Output must match the data below exactly from its first line through the line that contains "Computed backbone of", with no other line.

**Dataset excerpts**

+++

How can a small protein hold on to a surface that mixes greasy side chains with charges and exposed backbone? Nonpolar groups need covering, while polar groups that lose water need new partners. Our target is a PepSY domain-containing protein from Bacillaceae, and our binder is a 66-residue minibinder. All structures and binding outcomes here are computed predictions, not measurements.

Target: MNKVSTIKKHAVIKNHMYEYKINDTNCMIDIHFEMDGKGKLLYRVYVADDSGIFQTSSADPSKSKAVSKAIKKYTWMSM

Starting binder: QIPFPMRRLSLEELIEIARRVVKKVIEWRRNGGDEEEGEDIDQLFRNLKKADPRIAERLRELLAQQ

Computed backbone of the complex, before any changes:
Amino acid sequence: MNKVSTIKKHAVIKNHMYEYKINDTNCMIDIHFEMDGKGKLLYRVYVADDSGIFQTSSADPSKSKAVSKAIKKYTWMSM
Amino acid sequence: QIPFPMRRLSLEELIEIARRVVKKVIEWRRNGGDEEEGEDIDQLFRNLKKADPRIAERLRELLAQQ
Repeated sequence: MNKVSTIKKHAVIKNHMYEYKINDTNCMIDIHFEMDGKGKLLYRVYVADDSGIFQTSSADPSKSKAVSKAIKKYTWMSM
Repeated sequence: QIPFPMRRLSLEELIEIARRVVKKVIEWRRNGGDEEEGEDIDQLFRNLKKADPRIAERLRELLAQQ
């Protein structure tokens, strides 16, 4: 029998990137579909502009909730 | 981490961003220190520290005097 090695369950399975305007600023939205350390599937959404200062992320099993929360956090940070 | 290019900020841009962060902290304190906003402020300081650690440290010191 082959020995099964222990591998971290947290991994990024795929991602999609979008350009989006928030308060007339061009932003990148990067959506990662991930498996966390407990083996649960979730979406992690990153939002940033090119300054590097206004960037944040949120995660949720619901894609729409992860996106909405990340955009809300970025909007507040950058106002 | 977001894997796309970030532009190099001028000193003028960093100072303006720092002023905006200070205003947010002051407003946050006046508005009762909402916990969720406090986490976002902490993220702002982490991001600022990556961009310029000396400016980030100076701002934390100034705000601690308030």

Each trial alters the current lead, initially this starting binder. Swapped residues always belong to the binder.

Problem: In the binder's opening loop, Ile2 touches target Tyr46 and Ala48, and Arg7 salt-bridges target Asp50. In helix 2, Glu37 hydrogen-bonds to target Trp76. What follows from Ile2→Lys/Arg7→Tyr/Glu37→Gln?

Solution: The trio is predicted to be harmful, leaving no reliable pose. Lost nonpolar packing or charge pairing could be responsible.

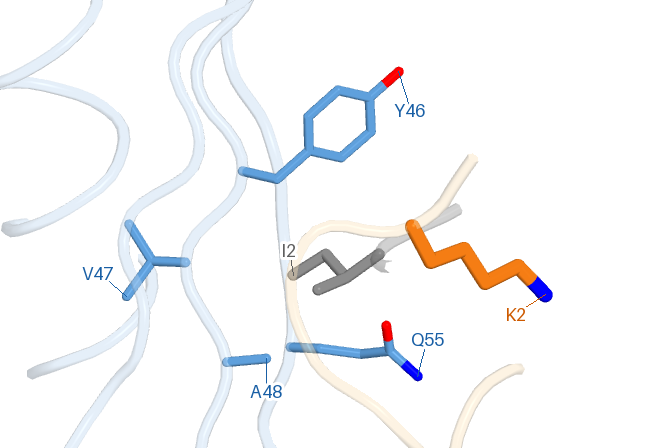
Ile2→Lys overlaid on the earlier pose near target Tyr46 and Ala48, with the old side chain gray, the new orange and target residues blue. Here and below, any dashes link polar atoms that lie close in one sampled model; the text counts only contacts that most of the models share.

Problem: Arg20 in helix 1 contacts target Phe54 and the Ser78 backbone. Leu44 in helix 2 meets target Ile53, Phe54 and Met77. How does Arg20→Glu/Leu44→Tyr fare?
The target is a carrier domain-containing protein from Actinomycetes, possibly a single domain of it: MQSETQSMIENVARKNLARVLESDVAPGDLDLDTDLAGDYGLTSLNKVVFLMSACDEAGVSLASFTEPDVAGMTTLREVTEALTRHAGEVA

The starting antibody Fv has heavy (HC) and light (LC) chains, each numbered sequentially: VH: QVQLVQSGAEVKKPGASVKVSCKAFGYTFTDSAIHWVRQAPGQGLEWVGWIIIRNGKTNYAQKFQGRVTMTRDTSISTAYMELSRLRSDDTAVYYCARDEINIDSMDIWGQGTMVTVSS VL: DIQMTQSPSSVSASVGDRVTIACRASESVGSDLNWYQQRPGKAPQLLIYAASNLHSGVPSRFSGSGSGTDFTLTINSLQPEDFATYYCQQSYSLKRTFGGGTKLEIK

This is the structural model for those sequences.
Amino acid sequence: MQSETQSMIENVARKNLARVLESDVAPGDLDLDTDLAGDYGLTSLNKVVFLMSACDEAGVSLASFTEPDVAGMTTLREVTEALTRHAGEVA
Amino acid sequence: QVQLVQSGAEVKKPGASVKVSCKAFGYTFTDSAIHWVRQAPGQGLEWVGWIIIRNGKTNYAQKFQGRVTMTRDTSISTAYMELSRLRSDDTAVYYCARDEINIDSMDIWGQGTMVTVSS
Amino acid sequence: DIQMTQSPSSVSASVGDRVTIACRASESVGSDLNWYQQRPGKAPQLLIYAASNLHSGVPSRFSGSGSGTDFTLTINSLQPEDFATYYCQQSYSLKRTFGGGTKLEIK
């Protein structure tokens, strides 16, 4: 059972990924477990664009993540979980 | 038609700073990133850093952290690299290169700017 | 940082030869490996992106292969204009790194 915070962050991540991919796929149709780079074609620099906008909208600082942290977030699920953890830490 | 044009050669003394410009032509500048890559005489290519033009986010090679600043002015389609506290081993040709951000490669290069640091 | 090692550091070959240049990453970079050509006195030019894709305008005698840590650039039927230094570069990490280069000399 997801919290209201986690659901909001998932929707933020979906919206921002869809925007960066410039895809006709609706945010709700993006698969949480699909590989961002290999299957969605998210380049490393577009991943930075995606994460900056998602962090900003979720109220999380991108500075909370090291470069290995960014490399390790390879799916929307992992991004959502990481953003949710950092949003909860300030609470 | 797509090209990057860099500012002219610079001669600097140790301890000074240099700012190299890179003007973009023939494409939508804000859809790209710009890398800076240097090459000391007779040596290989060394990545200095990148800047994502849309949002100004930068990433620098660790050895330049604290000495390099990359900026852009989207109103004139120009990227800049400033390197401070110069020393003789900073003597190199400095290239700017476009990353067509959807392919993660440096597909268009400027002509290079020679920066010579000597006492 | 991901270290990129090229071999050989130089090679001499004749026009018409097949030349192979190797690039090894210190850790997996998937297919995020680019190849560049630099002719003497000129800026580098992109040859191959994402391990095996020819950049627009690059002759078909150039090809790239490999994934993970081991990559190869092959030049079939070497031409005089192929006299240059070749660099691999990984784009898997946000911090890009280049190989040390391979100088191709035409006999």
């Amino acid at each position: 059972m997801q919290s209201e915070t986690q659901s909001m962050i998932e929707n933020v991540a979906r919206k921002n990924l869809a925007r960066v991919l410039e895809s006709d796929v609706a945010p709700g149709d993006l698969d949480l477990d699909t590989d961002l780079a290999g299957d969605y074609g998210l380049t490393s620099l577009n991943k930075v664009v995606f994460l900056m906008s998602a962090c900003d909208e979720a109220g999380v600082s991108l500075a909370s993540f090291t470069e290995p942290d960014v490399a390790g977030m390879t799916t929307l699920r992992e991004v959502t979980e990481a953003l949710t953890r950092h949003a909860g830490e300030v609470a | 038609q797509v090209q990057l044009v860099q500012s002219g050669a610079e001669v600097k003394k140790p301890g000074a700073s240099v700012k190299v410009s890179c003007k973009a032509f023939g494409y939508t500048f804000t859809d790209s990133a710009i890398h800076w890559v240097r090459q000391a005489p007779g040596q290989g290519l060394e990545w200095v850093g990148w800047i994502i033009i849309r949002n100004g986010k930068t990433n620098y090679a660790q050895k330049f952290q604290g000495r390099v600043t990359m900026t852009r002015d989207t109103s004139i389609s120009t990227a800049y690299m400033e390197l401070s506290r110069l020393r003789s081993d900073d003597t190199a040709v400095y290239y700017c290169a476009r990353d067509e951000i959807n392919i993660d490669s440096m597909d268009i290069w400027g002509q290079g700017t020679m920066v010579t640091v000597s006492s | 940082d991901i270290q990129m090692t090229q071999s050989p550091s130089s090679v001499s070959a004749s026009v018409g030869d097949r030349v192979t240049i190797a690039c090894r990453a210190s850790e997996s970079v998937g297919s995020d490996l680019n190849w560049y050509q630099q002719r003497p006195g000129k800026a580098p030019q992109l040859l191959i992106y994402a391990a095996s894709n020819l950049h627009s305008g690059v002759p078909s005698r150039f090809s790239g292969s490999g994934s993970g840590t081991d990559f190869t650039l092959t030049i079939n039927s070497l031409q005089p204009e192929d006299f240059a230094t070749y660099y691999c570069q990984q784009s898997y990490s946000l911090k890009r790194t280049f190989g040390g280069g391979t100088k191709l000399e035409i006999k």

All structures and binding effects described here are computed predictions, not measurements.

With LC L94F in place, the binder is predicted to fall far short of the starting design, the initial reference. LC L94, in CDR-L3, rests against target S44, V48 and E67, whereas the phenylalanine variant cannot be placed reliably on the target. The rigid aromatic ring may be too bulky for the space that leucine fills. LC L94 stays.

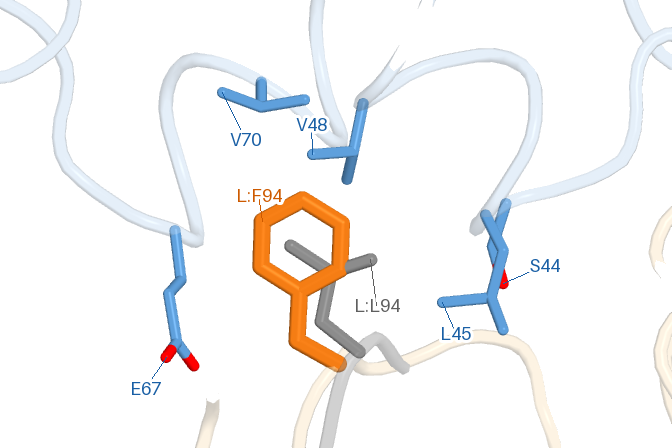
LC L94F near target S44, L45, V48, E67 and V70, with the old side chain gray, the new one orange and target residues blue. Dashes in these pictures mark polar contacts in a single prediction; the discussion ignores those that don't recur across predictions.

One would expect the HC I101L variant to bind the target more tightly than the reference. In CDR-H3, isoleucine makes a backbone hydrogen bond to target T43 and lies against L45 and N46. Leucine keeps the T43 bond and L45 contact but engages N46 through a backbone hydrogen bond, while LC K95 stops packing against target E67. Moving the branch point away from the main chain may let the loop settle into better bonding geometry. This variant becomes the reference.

+++

**Solution**
How can a small protein hold on to a surface that mixes greasy side chains with charges and exposed backbone? Nonpolar groups need covering, while polar groups that lose water need new partners. Our target is a PepSY domain-containing protein from Bacillaceae, and our binder is a 66-residue minibinder. All structures and binding outcomes here are computed predictions, not measurements.

Target: MNKVSTIKKHAVIKNHMYEYKINDTNCMIDIHFEMDGKGKLLYRVYVADDSGIFQTSSADPSKSKAVSKAIKKYTWMSM

Starting binder: QIPFPMRRLSLEELIEIARRVVKKVIEWRRNGGDEEEGEDIDQLFRNLKKADPRIAERLRELLAQQ

Computed backbone of the complex, before any changes:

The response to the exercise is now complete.